Butler frustrated with legislature
By Larry Meyer - Argus Observer
Sunday, March 18, 2007 1:07 AM PDT
ONTARIO - Oregon state Rep. Tom Butler, R-Ontario, said he is ready for the legislature to adjourn.
“Things get worse and worse,” Butler said Friday morning during the legislative hotline session with local officials and interested residents held in the board room in the Ontario School District office.
Butler’s apparent frustration stems from a series of legislative events last week in Salem. Events, Butler said, that indicated Senate Republicans were “caving in” on the “taking,” or hold back, of the corporate tax kicker connected to debate on the state’s rainy day fund.
The Senate Republicans did not hold the line on House Bill No. 2707, which took away the corporate kicker for one year and created on rainy day fund, or House Bill No. 2031 which will give smaller corporations, those with $5 million in sales or less, a reduced or mini-kicker, Butler said.
“They caved in yesterday,” he said.
House Republicans had proposed only holding back the tax kicker for the larger corporations, protecting the smaller ones and then proposed leaving the entire tax kicker in place and creating the rainy day fund from the general fund. Also, the Republicans had proposed doubling the death tax exemption to match the federal level.
However, that tax exemption increase was dropped out of the legislation, which made the outcome of the bill harder to swallow for the opposition Republicans.
All the controversy regarding the rainy day fund, though, essentially evaporated late Thursday when the Oregon Senate voted to earmark nearly $300 million from corporate tax credits to protect key state services during an economic downturn. The rainy day fund bill passed after two GOP lawmakers sided with the majority of Democrats to send the measure to Democratic Gov. Ted Kulongoski sign into law.
Gov. Ted Kulongoski signed the bill Friday.
Butler said the passage of Senate Bill No. 426 — which calls for the creation of a mandatory statewide pool for health insurance for employees of public schools, community colleges and education service districts — is bad news for school districts.

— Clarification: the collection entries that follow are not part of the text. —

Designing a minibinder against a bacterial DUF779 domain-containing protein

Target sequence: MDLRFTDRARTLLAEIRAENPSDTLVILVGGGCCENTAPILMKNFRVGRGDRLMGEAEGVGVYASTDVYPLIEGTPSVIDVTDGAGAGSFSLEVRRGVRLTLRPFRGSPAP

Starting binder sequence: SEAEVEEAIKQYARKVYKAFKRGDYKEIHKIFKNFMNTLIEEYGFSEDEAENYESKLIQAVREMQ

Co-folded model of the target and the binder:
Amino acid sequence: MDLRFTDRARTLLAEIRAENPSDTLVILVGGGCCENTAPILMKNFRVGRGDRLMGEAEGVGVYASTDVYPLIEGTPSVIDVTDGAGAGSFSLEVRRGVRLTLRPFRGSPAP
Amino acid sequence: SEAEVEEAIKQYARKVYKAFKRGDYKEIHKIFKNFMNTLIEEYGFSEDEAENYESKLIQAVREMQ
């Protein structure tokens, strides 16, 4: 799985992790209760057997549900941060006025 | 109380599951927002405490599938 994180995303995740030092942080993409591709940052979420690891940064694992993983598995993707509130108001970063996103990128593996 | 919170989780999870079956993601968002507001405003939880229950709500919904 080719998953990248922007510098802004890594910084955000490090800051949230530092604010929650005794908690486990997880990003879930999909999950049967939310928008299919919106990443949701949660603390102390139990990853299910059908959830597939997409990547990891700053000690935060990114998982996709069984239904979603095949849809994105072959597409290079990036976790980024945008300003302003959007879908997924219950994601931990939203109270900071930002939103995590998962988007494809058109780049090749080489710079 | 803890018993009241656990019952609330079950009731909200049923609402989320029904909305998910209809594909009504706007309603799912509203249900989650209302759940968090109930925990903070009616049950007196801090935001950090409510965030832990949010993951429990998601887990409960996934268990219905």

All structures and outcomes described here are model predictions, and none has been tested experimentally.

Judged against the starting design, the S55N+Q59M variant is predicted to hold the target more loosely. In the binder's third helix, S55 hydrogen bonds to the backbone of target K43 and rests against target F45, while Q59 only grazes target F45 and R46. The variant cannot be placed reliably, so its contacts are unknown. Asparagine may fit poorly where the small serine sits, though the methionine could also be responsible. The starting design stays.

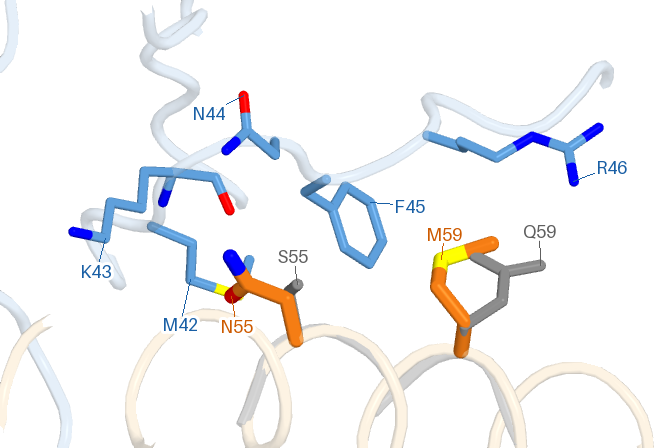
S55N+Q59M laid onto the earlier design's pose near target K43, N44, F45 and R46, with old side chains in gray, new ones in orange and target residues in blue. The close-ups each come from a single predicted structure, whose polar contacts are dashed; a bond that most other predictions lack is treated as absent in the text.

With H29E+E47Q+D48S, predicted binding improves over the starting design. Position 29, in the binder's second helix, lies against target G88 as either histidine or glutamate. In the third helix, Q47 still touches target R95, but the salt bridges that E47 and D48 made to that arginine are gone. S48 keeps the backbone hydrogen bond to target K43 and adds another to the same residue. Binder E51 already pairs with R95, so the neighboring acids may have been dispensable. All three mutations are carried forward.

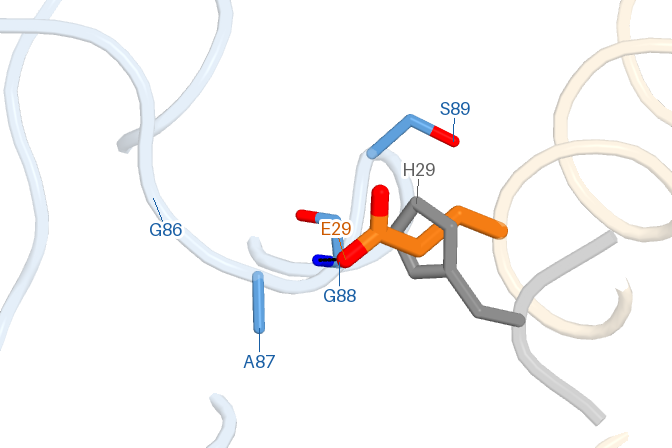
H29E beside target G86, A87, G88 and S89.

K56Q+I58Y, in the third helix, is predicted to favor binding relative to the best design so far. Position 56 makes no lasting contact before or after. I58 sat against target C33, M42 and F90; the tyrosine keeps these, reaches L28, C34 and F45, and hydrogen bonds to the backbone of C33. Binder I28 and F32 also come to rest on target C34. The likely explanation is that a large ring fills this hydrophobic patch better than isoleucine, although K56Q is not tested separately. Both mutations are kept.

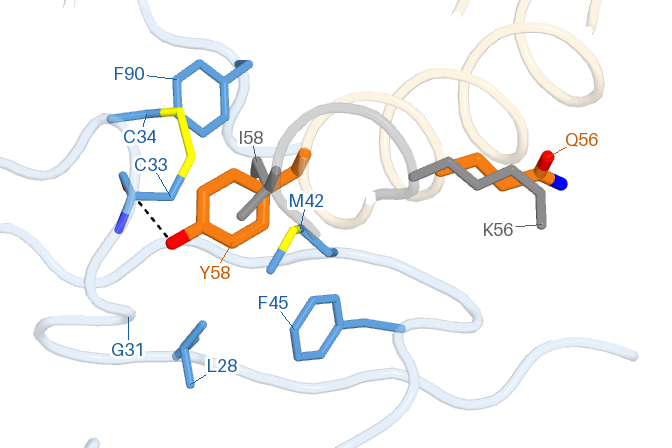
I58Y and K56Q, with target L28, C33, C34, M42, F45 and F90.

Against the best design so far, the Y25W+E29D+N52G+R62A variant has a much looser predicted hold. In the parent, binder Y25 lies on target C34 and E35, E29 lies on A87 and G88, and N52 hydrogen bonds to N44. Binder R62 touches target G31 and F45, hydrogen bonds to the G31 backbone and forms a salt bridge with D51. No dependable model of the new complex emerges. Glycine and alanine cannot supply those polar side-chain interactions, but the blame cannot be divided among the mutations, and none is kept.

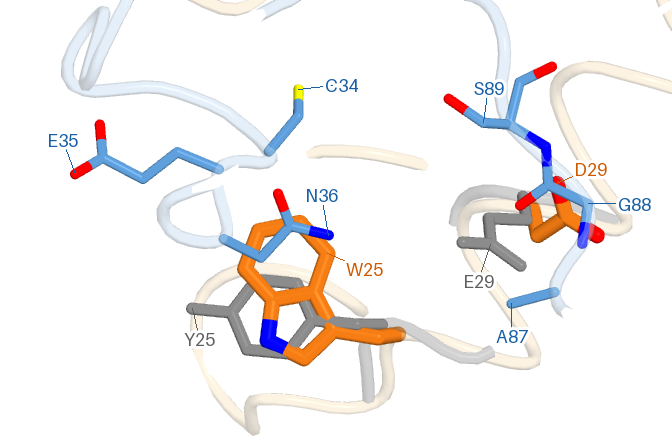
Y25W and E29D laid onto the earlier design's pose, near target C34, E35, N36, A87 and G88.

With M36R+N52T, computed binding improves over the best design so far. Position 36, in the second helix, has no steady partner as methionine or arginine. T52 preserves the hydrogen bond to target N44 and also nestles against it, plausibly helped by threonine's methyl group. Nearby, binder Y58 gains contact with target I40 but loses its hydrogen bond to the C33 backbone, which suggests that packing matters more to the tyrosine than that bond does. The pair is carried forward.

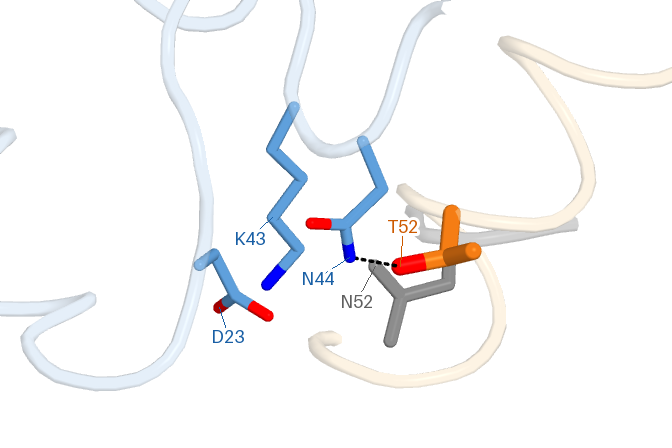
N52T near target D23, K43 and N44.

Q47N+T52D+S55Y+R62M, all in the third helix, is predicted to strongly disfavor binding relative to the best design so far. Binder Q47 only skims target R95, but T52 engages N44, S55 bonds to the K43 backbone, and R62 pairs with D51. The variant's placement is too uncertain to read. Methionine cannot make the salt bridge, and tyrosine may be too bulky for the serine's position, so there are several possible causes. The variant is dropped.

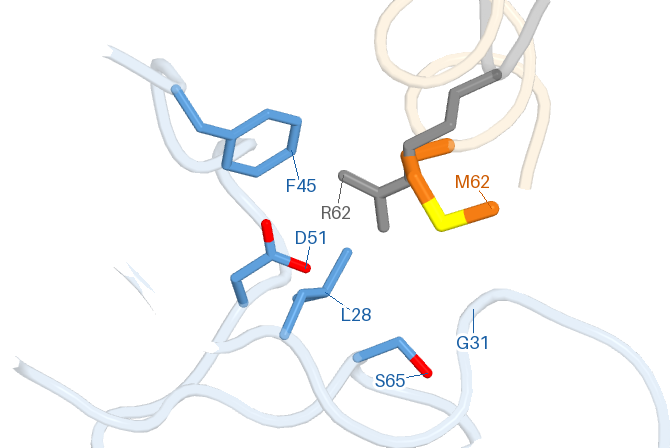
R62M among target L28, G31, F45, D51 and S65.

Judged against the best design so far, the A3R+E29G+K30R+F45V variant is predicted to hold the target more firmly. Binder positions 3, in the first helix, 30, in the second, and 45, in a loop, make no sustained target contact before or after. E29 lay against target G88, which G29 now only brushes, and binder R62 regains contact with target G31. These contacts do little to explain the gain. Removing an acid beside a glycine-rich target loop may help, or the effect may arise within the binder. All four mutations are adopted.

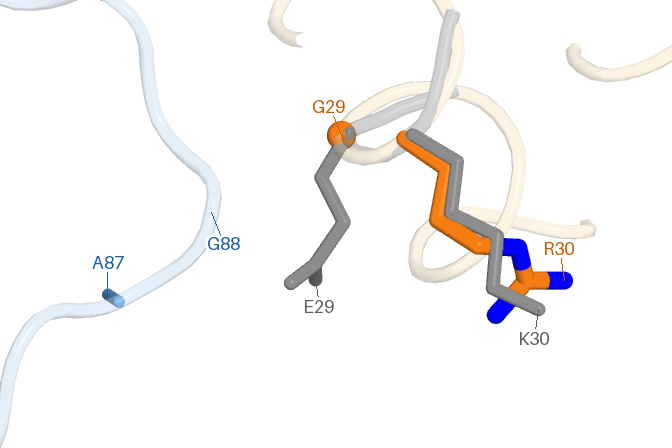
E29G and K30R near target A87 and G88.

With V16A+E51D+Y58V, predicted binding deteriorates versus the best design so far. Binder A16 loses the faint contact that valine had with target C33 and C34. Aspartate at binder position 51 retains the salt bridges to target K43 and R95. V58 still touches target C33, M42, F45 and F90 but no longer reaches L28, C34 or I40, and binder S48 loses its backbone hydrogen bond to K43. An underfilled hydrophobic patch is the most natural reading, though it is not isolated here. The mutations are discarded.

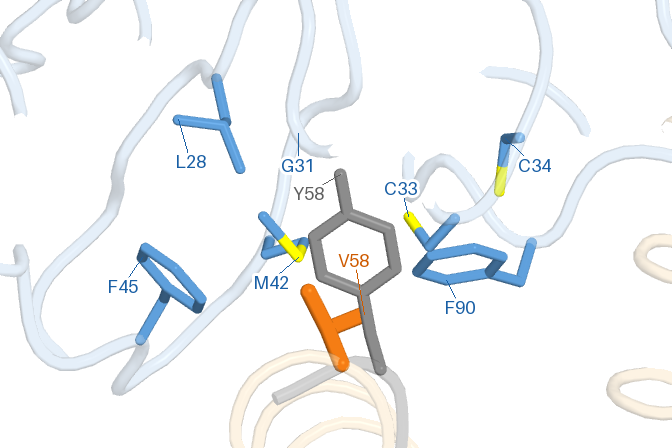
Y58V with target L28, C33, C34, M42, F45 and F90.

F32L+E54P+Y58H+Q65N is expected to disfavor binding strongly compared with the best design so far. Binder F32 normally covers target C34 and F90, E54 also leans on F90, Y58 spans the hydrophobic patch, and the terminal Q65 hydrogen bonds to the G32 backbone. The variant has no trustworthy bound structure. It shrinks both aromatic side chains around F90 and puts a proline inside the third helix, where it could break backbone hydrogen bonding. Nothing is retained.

Ontario school officials have estimated it will mean an additional cost of more than $1 million for the district. The new program is set to start in July of 2008.
“We tried to get a study bill (on the proposal),” Butler said. Studies by the other states had found similar proposals to be not feasible, he said, and in a state where a program had been adopted, another study outlined the fact the program could not be financially sustained. Butler also provided a list of 40 lawmakers who received contributions from the Oregon Education Association, which was one of main backers of the bill.
The Associated Press also contributed to this report.